Marx dice que, en un mundo donde los mercados existen y el intercambio de mercado domina la vida económica, sería verdaderamente extraño que no hubiera ninguna categoría que nos permitiera pensar, hablar y actuar en relación con él. En ese sentido, todas las categorías económicas—burguesas o marxistas— expresan relaciones sociales existentes. Pero creo que también se desprende del argumento que las relaciones de mercado no se representan siempre por las mismas categorías de pensamiento.

No hay ninguna relación fija e inmutable entre lo que es el mercado y la manera como es interpretado dentro de un marco ideológico o explicativo.

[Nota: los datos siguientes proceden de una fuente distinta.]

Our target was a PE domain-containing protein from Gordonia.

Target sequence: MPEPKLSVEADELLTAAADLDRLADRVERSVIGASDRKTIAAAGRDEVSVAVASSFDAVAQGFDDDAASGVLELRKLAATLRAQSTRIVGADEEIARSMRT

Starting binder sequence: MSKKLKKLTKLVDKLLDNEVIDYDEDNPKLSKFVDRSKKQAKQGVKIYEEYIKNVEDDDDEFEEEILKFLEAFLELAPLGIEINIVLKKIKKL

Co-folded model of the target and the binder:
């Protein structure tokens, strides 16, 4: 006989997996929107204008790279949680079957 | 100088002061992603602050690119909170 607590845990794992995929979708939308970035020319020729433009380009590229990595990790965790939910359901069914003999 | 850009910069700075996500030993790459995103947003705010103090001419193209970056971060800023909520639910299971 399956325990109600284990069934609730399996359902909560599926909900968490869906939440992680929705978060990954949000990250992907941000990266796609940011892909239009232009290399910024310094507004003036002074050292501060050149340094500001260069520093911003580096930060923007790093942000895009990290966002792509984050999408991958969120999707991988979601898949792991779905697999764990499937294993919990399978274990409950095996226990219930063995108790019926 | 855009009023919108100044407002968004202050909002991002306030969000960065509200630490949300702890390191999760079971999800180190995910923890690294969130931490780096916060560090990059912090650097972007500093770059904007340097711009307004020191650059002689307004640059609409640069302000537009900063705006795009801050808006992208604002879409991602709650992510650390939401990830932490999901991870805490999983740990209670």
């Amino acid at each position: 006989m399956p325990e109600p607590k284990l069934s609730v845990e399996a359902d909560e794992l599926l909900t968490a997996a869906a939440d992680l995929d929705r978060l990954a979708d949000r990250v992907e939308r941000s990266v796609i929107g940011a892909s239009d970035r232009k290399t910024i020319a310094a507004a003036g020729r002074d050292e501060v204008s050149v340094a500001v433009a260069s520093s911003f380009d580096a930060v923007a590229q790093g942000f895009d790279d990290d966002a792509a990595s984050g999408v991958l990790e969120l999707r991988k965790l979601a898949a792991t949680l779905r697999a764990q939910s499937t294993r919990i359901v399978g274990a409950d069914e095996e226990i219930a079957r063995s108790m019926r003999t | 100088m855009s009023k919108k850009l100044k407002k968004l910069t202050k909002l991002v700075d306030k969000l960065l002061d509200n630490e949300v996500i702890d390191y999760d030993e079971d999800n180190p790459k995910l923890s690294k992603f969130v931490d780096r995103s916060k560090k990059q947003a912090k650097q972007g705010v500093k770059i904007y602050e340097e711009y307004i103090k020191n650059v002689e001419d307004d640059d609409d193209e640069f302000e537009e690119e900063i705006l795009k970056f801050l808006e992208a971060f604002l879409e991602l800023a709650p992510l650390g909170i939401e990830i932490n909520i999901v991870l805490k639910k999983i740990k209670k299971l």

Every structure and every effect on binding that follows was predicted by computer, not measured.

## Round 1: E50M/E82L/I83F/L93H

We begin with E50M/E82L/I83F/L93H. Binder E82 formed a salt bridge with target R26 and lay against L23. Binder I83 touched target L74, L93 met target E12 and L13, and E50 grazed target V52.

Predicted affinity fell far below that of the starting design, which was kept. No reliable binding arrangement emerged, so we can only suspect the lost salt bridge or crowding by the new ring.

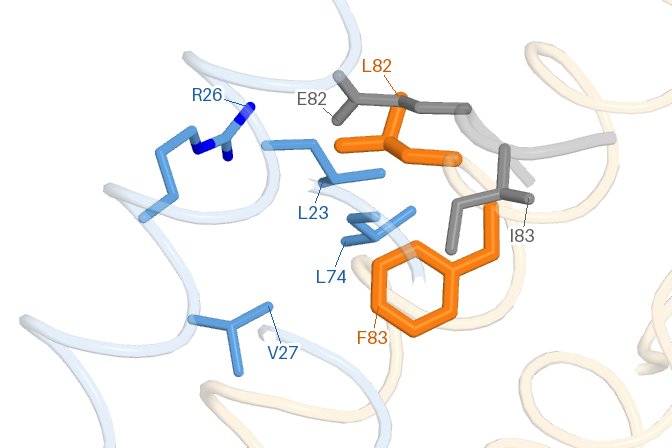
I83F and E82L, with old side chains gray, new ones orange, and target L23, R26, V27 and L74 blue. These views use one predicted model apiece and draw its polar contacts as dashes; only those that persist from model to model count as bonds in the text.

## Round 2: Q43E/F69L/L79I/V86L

El análisis ya no se organiza alrededor de la distinción entre lo “real” y lo “falso”. Los efectos de la ideología, que ocultan y mistifican, ya no se perciben como el producto de un engaño o una ilusión mágica. Ni se atribuyen simplemente a la falsa conciencia, en la cual nuestros pobres proletarios ignorantes y no teóricos están confinados para siempre. Las relaciones en las que existen las personas son las “relaciones reales”, y las categorías y conceptos que usan las ayudan a entenderlas y a articularlas en sus mentes. Pero —y aquí podemos estar en un camino contrario al que se asocia usualmente con el “materialismo”— las relaciones económicas no pueden por sí solas prescribir una manera única, fija e inmutable de conceptualizarlas. Puede ser “expresada” dentro de diferentes discursos ideológicos

Decir que un discurso teórico nos permite entender una relación concreta adecuadamente “en el pensamiento” significa que el discurso nos proporciona un entendimiento más completo de todas las relaciones distintas que componen esa relación, así como de las muchas determinaciones [determinations] que forman sus condiciones de existencia. Significa que nuestro entendimiento, antes que una abstracción superficial y unilateral, es concreto y total. Las explicaciones unilaterales, que son explicaciones del tipo parcial, parte por la totalidad, y que sólo nos permiten abstraer un elemento (el mercado, por ejemplo) y explicarlo, son inadecuadas precisamente por esos motivos. Sólo por esa razón pueden ser consideradas “falsas”. Aunque, en sentido estricto, el término es engañoso si lo que tenemos en mente es alguna distinción simple, de todo o nada, entre lo Verdadero y lo Falso, o entre la Ciencia y la Ideología. Afortunada o desafortunadamente, las explicaciones sociales rara vez caen en casillas tan ordenadas.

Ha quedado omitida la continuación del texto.